EXERCISE OBJECTIVE: Determine which lines of the records include the word "nanobody", and copy them.

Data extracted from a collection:

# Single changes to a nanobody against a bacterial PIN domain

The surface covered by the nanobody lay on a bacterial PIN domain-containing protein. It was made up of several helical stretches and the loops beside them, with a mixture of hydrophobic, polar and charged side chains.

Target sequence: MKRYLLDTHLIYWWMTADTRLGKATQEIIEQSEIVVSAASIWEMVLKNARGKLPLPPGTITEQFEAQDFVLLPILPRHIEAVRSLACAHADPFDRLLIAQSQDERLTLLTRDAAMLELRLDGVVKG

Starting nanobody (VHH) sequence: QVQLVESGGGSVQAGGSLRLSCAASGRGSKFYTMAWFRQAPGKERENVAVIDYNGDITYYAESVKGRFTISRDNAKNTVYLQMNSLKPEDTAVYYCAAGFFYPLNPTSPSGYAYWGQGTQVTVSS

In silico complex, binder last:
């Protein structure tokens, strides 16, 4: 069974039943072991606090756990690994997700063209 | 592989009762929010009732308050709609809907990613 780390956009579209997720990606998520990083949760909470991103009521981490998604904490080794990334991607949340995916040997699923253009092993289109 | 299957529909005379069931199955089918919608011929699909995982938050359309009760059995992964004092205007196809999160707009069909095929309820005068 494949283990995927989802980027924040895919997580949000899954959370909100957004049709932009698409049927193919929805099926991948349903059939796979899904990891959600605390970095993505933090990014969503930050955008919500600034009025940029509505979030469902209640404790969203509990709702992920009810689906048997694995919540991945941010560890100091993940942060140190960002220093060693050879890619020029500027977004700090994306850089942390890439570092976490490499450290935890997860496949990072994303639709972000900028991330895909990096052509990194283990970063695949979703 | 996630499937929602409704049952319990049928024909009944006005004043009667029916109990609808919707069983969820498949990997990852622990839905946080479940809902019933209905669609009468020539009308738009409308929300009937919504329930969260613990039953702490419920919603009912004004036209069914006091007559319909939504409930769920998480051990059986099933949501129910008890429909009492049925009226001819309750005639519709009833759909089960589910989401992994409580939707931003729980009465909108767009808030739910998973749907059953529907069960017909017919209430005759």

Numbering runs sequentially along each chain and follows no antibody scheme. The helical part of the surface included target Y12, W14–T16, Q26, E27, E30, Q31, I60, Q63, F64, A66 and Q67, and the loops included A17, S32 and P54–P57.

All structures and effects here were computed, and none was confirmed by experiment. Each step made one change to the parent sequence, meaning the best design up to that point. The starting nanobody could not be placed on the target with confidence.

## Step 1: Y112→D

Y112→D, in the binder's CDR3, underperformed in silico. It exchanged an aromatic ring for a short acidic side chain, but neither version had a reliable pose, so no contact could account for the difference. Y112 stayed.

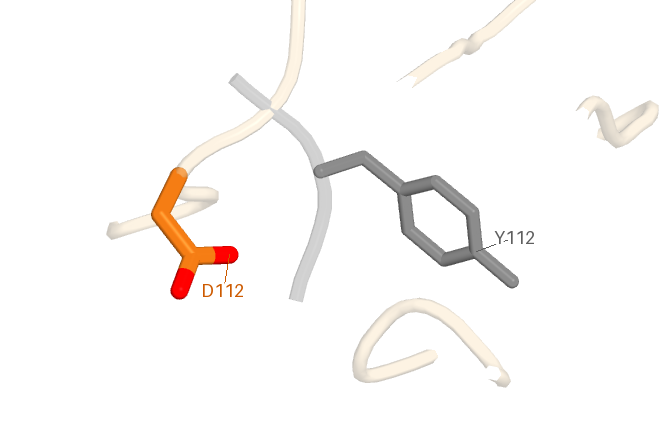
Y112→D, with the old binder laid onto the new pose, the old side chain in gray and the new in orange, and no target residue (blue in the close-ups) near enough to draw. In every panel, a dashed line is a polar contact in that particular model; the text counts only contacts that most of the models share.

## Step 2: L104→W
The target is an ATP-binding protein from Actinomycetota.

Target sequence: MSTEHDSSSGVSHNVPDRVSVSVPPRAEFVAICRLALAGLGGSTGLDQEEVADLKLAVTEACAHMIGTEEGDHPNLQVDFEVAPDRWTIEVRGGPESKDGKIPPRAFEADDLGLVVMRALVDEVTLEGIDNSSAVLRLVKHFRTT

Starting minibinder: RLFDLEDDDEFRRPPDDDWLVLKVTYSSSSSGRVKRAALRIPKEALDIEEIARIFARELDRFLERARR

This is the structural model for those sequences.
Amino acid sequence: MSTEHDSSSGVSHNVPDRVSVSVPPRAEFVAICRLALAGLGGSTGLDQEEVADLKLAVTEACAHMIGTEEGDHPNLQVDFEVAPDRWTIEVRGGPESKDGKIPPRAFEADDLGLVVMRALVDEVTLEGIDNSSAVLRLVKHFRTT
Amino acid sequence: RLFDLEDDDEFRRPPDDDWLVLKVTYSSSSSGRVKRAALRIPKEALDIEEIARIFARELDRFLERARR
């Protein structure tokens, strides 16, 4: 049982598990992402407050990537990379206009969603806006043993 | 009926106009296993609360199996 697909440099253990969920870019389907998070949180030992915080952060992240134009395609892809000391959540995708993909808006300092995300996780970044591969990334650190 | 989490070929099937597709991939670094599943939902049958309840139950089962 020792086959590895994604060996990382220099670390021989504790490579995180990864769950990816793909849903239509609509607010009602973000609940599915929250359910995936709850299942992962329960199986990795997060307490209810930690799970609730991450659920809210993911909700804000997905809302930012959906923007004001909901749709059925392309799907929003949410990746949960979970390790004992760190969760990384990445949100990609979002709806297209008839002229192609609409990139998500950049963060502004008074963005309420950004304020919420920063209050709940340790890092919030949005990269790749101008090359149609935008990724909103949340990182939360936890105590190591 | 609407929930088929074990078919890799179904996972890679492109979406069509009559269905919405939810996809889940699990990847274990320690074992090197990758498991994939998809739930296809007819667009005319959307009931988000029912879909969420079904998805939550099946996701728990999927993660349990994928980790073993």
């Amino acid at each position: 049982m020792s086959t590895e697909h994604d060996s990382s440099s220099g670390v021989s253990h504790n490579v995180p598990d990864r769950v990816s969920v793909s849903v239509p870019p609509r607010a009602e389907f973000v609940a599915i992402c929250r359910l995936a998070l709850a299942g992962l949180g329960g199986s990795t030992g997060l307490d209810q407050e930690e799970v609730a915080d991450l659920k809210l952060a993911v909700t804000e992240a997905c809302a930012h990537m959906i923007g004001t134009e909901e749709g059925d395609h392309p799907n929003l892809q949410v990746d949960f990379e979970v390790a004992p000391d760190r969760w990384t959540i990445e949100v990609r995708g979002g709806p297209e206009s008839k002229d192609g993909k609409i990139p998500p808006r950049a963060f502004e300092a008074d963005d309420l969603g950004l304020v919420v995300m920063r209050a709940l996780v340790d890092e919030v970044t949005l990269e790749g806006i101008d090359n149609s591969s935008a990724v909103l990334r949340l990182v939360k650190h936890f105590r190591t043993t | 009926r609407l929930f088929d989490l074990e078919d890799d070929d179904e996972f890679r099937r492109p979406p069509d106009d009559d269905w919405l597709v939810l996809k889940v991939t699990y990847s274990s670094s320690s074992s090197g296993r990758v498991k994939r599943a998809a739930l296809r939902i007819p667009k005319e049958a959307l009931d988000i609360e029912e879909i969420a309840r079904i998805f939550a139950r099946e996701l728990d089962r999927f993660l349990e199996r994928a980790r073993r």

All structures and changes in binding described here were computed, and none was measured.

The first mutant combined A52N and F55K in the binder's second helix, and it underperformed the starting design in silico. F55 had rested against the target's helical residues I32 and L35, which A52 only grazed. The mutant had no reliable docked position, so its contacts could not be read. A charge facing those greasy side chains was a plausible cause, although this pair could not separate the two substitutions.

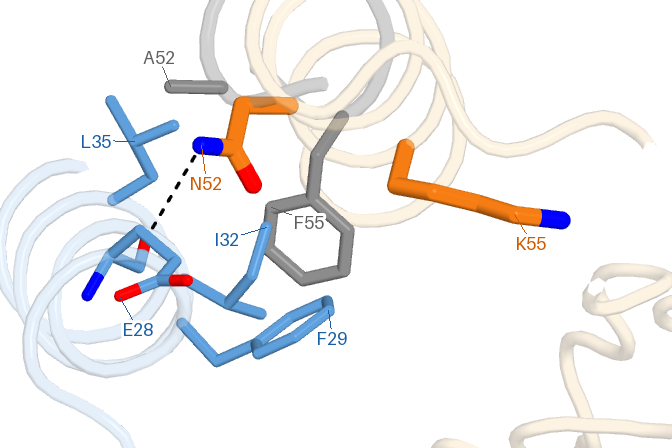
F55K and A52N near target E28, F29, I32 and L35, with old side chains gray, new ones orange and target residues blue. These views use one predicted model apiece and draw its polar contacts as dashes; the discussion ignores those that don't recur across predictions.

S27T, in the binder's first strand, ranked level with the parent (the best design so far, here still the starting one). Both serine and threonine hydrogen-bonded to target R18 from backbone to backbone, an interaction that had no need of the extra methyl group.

RESPONSE TO THIS TASK:
# Single changes to a nanobody against a bacterial PIN domain
The surface covered by the nanobody lay on a bacterial PIN domain-containing protein. It was made up of several helical stretches and the loops beside them, with a mixture of hydrophobic, polar and charged side chains.
Starting nanobody (VHH) sequence: QVQLVESGGGSVQAGGSLRLSCAASGRGSKFYTMAWFRQAPGKERENVAVIDYNGDITYYAESVKGRFTISRDNAKNTVYLQMNSLKPEDTAVYYCAAGFFYPLNPTSPSGYAYWGQGTQVTVSS
All structures and effects here were computed, and none was confirmed by experiment. Each step made one change to the parent sequence, meaning the best design up to that point. The starting nanobody could not be placed on the target with confidence.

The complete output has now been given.